TASK BRIEF
Copy each line of the listing that includes "Amino".

= = = =

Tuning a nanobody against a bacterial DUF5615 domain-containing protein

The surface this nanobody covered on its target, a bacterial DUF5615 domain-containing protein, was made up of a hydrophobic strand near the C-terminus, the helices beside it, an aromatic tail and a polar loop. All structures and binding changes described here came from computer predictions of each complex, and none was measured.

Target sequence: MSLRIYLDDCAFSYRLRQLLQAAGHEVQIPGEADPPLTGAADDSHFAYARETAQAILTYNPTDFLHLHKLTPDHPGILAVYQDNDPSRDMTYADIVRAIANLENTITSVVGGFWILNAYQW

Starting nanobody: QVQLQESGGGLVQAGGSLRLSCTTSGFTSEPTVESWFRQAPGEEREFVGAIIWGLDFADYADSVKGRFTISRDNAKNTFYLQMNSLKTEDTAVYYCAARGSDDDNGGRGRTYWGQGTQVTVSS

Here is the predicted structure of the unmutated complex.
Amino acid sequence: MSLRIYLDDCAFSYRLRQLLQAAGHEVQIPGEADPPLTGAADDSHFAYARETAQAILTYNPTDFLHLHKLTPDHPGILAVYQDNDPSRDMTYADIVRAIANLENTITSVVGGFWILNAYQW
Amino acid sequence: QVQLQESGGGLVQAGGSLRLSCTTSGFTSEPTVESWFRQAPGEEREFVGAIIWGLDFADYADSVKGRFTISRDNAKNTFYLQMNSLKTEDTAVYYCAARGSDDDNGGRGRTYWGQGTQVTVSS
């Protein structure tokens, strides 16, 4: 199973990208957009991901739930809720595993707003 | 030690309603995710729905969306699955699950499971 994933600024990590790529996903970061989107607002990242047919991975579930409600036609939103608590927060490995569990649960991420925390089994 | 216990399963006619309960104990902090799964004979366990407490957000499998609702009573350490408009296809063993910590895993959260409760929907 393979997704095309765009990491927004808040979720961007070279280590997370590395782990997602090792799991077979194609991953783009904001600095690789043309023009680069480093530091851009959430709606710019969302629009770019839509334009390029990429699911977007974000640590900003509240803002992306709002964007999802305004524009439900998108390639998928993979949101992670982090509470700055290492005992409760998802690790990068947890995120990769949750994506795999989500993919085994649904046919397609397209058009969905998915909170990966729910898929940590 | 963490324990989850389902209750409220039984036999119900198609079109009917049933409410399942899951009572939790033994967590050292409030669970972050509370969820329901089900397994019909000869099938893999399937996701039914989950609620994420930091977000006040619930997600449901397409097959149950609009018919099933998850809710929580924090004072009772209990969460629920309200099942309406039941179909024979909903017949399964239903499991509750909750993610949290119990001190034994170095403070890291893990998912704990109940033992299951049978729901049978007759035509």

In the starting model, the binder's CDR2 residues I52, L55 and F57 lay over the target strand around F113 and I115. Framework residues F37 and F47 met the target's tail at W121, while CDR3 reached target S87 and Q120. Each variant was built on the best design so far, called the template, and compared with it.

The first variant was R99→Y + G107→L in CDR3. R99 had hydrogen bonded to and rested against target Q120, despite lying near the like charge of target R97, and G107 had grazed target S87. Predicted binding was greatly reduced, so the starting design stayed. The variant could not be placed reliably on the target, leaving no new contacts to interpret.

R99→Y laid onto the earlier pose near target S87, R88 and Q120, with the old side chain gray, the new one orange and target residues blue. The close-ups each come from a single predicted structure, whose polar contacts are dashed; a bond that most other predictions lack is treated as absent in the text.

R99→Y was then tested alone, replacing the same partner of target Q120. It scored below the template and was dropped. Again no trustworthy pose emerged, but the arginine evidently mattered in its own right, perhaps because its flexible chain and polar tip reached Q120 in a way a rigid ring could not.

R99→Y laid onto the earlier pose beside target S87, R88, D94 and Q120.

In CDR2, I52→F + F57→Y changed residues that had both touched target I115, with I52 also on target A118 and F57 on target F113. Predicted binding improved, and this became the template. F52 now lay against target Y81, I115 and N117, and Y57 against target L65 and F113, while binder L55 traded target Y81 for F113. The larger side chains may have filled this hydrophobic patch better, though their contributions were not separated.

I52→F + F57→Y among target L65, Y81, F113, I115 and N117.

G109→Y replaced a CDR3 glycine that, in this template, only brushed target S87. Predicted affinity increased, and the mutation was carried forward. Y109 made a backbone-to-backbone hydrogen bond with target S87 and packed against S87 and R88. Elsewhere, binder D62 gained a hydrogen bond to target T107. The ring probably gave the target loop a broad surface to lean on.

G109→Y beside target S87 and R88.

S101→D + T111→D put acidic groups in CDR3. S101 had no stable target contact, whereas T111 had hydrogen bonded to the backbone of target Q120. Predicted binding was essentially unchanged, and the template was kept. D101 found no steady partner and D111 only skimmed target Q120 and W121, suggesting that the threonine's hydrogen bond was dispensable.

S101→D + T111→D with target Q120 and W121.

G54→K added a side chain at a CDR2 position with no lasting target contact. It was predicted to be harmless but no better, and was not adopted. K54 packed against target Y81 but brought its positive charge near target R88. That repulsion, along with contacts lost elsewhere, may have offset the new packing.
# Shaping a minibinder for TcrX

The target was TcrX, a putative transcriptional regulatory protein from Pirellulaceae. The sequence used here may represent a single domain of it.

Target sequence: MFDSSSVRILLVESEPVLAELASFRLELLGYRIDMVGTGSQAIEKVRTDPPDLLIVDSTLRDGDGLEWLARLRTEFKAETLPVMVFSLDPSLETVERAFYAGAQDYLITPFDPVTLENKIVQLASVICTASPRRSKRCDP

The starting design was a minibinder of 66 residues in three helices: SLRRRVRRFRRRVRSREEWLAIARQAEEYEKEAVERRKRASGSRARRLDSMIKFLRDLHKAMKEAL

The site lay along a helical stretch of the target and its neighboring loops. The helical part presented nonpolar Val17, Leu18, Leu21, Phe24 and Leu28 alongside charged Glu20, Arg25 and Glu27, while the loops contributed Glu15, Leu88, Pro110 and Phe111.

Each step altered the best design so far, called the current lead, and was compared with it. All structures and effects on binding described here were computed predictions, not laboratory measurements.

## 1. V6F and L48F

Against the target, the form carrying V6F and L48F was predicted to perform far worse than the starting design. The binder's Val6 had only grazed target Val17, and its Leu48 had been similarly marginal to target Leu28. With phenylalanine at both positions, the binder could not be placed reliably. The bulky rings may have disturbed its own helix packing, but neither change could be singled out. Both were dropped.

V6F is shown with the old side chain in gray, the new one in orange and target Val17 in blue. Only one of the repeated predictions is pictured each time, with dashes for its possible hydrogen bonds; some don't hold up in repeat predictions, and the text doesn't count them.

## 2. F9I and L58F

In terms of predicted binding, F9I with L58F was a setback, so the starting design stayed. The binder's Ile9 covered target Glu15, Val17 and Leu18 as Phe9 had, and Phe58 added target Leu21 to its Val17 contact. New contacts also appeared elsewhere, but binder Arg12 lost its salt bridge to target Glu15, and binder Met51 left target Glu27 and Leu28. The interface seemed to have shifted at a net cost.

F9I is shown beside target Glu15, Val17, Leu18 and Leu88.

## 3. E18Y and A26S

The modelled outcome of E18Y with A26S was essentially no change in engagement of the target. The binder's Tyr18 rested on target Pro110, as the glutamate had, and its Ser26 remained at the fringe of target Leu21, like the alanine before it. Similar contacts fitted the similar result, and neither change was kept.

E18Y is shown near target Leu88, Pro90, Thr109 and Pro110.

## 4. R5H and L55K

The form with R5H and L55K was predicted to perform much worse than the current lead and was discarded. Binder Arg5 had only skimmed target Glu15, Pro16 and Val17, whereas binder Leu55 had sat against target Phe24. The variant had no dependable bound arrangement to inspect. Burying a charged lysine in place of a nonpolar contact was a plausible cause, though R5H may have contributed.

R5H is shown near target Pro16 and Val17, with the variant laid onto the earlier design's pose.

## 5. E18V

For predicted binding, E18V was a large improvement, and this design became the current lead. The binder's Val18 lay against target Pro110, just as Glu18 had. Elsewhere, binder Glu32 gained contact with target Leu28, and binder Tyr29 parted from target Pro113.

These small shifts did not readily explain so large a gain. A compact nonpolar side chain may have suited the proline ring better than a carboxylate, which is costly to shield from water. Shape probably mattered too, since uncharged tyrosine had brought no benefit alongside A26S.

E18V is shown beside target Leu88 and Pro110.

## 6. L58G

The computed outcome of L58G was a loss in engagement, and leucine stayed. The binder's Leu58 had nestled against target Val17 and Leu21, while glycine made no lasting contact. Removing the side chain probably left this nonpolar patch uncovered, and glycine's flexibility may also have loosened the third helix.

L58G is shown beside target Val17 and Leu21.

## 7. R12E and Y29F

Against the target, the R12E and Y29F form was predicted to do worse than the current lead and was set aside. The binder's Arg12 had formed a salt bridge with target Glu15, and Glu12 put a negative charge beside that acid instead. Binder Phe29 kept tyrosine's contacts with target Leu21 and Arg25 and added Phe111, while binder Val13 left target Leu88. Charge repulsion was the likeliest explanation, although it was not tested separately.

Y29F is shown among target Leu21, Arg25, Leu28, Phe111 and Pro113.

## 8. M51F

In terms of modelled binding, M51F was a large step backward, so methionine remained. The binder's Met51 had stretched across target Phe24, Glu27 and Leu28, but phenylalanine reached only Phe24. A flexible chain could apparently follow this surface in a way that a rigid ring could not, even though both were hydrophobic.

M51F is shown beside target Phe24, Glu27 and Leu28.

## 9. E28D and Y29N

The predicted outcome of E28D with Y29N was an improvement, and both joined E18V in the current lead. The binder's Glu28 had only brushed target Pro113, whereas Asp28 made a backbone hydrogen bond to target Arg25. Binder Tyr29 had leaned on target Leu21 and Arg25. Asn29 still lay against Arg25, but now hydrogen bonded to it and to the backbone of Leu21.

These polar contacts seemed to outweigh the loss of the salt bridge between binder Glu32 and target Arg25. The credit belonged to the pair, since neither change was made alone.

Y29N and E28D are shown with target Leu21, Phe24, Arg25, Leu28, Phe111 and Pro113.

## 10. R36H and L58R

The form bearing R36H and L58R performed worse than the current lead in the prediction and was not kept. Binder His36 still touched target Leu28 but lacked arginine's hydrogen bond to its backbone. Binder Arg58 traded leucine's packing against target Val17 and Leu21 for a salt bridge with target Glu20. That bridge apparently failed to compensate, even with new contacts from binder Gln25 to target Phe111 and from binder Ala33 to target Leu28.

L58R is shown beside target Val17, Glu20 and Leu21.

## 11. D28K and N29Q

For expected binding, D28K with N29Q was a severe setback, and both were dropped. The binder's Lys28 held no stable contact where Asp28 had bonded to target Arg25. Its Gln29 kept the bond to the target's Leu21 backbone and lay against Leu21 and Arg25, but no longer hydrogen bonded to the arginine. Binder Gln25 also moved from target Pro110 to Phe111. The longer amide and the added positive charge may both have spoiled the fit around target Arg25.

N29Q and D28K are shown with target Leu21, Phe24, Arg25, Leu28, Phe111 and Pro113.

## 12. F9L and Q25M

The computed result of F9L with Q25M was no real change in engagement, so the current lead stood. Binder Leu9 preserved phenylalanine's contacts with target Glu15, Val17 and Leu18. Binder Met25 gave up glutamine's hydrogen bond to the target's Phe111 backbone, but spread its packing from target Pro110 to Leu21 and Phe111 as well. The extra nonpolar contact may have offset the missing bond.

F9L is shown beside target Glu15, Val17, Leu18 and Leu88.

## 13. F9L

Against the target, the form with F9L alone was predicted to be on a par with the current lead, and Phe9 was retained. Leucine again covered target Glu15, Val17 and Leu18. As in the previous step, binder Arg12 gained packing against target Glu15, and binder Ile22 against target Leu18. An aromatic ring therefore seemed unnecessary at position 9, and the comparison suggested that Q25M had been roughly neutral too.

= = = =

RESULT OF THE EXERCISE
Amino acid sequence: MSLRIYLDDCAFSYRLRQLLQAAGHEVQIPGEADPPLTGAADDSHFAYARETAQAILTYNPTDFLHLHKLTPDHPGILAVYQDNDPSRDMTYADIVRAIANLENTITSVVGGFWILNAYQW
Amino acid sequence: QVQLQESGGGLVQAGGSLRLSCTTSGFTSEPTVESWFRQAPGEEREFVGAIIWGLDFADYADSVKGRFTISRDNAKNTFYLQMNSLKTEDTAVYYCAARGSDDDNGGRGRTYWGQGTQVTVSS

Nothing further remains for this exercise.